Principal, Head of Publications & Insight Expand Research
Expand Research – London
For the first time since the debut of cloud services, prices began to edge up in the first six months of 2023, according to the Nimbus Pricing Index (NPI). Many have wondered if inflationary pressures and weaker revenue growth for cloud service providers (CSPs) would eventually lead to price increases. That time seems to have arrived. Although the impact is still marginal in most geographies, the price increases are significant in some European countries.
The NPI, which reflects average pricing in US dollars across the three main CSPs, recorded an average increase of 0.3% per price point (in other words, the price offered by one vendor in one location). The largest single increase was about 2% in South America. (See Appendix 1 for the full NPI table.) We also note that price ranges in some locales nudged upward in the first half of 2023 compared to the second half of 2022.

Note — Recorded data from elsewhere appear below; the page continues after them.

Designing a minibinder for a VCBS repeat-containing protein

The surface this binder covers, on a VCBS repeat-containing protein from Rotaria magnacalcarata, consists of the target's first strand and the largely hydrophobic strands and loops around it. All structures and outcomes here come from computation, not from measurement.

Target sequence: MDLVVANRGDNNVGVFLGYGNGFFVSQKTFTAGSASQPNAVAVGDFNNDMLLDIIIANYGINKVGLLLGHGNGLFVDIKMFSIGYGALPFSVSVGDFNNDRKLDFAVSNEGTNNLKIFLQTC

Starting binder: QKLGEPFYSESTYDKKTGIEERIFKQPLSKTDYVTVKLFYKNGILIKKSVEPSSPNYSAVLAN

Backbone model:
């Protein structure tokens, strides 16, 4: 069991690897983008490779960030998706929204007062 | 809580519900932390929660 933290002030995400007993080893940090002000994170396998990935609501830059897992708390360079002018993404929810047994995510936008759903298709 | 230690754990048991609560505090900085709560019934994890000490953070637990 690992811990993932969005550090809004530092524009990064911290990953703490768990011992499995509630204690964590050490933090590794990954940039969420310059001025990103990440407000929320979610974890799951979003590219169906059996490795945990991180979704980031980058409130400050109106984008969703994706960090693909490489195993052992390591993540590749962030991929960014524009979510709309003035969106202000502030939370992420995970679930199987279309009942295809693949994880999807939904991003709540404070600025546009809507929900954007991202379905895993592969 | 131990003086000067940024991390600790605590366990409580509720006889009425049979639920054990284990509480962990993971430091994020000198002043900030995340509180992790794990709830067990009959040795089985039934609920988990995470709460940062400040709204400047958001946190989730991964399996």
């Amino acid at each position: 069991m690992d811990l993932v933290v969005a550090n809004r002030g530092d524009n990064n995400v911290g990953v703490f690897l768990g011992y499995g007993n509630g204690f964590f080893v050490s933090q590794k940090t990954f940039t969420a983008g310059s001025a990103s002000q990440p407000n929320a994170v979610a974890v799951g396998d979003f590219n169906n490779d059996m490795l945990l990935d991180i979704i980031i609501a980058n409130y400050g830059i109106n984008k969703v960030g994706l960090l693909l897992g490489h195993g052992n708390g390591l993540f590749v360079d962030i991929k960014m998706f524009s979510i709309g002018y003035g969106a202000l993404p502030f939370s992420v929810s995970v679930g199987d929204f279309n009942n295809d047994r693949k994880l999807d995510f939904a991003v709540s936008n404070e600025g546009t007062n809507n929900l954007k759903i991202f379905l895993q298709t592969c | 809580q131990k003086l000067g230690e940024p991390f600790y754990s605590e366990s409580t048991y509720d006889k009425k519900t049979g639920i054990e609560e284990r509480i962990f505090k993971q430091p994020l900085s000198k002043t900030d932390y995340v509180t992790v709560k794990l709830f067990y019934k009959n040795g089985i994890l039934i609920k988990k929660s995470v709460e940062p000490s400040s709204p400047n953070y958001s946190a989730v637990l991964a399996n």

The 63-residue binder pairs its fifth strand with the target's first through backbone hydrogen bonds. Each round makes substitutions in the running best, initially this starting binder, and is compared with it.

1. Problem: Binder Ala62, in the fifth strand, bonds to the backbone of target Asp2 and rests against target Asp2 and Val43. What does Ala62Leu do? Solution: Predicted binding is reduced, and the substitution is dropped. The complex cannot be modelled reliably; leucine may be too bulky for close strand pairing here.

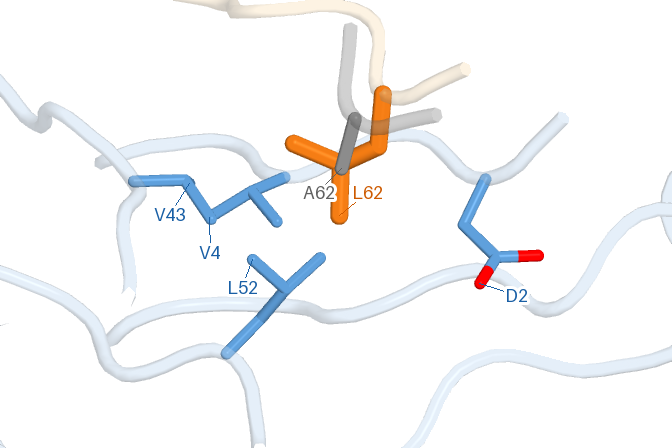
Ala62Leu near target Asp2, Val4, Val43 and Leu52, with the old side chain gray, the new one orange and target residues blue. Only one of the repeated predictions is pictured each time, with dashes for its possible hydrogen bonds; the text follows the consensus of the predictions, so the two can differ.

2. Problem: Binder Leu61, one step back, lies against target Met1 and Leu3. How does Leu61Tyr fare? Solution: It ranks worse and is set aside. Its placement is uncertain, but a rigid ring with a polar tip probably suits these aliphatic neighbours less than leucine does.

The four locations in Exhibit 1 are hubs where all three major CSPs have an offering that meets the specifications of the NPI. These modest increases indicate that CSPs continue to look for ways to boost revenue without resorting to direct price-list increases—especially in computing power, which is the largest component of most clients’ cloud billing.

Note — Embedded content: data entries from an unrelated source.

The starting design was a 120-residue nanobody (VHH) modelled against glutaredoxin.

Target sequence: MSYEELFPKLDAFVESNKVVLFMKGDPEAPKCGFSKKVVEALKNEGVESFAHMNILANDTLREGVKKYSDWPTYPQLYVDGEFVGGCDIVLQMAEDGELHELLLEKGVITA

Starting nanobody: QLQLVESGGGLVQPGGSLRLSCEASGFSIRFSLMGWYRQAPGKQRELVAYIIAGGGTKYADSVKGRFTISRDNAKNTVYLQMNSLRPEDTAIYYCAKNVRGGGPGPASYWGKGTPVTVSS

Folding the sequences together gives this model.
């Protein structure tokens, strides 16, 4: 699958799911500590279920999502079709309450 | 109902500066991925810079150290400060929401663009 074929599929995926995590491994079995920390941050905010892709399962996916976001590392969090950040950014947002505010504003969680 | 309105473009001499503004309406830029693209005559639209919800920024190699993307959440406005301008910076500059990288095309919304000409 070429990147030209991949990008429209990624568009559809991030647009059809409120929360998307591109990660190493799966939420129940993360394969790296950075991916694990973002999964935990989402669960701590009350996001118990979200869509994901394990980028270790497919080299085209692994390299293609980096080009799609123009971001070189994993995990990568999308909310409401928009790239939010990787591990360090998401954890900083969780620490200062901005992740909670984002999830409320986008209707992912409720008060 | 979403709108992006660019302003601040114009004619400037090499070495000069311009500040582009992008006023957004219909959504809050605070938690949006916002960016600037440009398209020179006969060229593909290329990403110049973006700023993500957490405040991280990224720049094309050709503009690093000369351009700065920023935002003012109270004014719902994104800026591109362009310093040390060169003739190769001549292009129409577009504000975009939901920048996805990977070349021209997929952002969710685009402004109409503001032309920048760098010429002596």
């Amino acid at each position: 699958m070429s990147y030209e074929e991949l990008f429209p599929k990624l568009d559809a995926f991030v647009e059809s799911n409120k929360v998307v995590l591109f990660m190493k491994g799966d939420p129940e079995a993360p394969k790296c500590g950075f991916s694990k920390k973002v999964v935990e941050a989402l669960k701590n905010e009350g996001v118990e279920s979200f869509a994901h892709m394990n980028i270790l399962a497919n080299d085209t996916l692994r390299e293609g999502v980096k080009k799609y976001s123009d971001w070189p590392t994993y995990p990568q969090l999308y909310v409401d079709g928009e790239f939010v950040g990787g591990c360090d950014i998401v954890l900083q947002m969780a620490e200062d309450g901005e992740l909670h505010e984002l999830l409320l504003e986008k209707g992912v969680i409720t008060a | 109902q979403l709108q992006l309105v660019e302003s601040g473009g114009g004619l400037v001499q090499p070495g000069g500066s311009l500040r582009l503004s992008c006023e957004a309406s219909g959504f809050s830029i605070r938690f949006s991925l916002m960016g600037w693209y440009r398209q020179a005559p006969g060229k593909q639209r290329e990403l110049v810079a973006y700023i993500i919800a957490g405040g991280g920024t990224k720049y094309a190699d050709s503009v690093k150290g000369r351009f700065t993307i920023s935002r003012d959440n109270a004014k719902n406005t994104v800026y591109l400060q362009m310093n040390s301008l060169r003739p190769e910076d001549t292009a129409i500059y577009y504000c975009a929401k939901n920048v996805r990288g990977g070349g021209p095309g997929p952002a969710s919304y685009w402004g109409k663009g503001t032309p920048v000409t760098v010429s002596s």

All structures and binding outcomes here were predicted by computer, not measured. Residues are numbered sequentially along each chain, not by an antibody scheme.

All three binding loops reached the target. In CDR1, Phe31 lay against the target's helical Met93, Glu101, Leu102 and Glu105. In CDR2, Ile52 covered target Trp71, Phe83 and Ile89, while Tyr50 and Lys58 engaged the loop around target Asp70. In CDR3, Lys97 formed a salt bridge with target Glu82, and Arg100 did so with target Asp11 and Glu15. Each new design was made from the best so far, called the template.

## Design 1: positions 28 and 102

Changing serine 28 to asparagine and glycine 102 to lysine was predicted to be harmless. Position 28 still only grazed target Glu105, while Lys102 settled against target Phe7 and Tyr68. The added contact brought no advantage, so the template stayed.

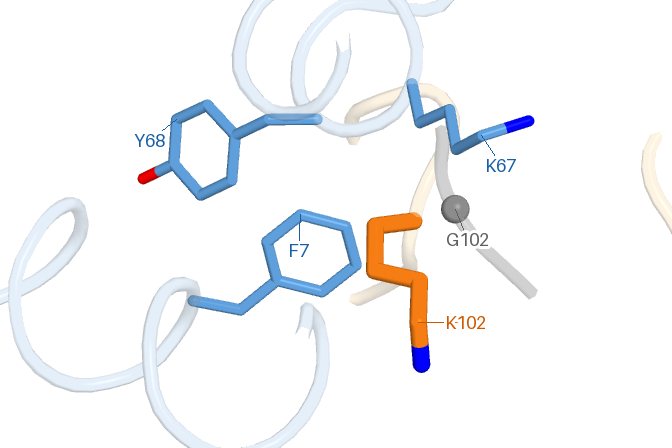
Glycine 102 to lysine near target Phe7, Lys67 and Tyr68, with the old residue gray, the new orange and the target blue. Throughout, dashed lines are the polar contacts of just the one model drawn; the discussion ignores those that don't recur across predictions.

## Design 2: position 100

But the story is a bit different when you consider pricing in other currencies. Because Azure changed its foreign currency exchange rates for some locations in Europe, billings denominated in euros, pounds, Danish krones, Norwegian krones, or Swedish krona jumped between 9% to 15%. Elsewhere, there have been hikes in network egress pricing for Google Cloud Platform as well as some types of storage in specific locations such as Indonesia and South America.
GenAI is a white-hot topic across industries, and that holds true for cloud services. Cloud workloads that perform AI training require a more sophisticated set of specifications than workloads constructed for more standard operations. These specifications can include significant memory requirements and often require more specialized computations, including optimized graphics processing units (GPUs).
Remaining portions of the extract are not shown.